[Collection entries]
- - - - - - -

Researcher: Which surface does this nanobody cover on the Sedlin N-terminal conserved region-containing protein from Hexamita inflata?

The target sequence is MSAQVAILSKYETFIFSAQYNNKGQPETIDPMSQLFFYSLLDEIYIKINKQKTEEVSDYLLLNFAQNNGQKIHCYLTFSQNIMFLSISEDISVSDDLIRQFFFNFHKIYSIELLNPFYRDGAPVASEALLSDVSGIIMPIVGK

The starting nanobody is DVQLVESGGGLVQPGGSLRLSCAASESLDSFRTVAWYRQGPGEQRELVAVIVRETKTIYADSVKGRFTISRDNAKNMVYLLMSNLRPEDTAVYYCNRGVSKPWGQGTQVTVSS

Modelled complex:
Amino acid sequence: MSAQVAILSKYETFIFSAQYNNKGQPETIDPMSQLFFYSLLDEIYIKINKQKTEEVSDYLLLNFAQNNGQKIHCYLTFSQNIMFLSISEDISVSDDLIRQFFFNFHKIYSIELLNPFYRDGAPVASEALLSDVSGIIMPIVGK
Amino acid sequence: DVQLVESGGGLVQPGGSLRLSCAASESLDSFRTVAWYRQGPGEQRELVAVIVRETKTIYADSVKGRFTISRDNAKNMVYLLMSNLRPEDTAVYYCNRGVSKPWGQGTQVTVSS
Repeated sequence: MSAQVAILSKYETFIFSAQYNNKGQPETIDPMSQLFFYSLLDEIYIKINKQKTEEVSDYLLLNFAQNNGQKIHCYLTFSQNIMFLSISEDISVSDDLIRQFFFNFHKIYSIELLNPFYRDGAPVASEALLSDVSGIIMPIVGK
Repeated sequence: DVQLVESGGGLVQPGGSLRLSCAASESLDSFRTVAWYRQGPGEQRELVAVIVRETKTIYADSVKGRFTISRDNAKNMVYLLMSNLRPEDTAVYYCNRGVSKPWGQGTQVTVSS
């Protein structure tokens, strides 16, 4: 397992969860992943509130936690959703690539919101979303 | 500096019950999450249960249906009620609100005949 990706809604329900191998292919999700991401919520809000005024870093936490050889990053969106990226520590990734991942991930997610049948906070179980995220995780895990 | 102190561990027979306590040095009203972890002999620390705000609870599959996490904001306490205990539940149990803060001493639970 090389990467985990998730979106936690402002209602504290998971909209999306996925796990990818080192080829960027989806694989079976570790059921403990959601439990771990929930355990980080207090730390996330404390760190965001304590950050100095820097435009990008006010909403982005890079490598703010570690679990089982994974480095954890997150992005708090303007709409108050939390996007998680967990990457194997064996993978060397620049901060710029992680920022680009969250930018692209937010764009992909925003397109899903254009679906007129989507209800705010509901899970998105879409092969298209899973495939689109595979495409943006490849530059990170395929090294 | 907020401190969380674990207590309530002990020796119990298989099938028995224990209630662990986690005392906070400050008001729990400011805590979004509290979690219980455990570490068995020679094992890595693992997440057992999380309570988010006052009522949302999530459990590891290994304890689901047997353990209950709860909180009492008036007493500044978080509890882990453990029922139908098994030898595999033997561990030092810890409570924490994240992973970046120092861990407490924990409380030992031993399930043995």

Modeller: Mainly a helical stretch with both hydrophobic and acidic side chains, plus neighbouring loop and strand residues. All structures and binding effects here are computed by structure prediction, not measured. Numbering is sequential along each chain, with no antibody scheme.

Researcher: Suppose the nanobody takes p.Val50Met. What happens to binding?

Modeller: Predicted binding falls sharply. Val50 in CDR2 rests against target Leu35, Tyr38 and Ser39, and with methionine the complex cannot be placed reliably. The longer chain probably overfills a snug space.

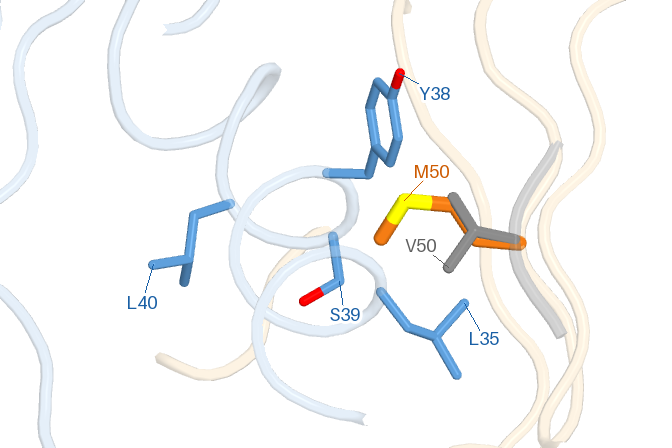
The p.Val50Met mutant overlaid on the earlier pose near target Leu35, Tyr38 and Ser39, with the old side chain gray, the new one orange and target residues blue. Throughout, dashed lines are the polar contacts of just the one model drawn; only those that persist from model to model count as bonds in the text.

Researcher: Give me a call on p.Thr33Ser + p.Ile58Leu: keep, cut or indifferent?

- - - - - - -

-- Exercise requirements --
Tell me how many lines of the data hold the word "MSAQVAILSKYETFIFSAQYNNKGQPETIDPMSQLFFYSLLDEIYIKINKQKTEEVSDYLLLNFAQNNGQKIHCYLTFSQNIMFLSISEDISVSDDLIRQFFFNFHKIYSIELLNPFYRDGAPVASEALLSDVSGIIMPIVGK", giving only the number.

-- Exercise solution --
3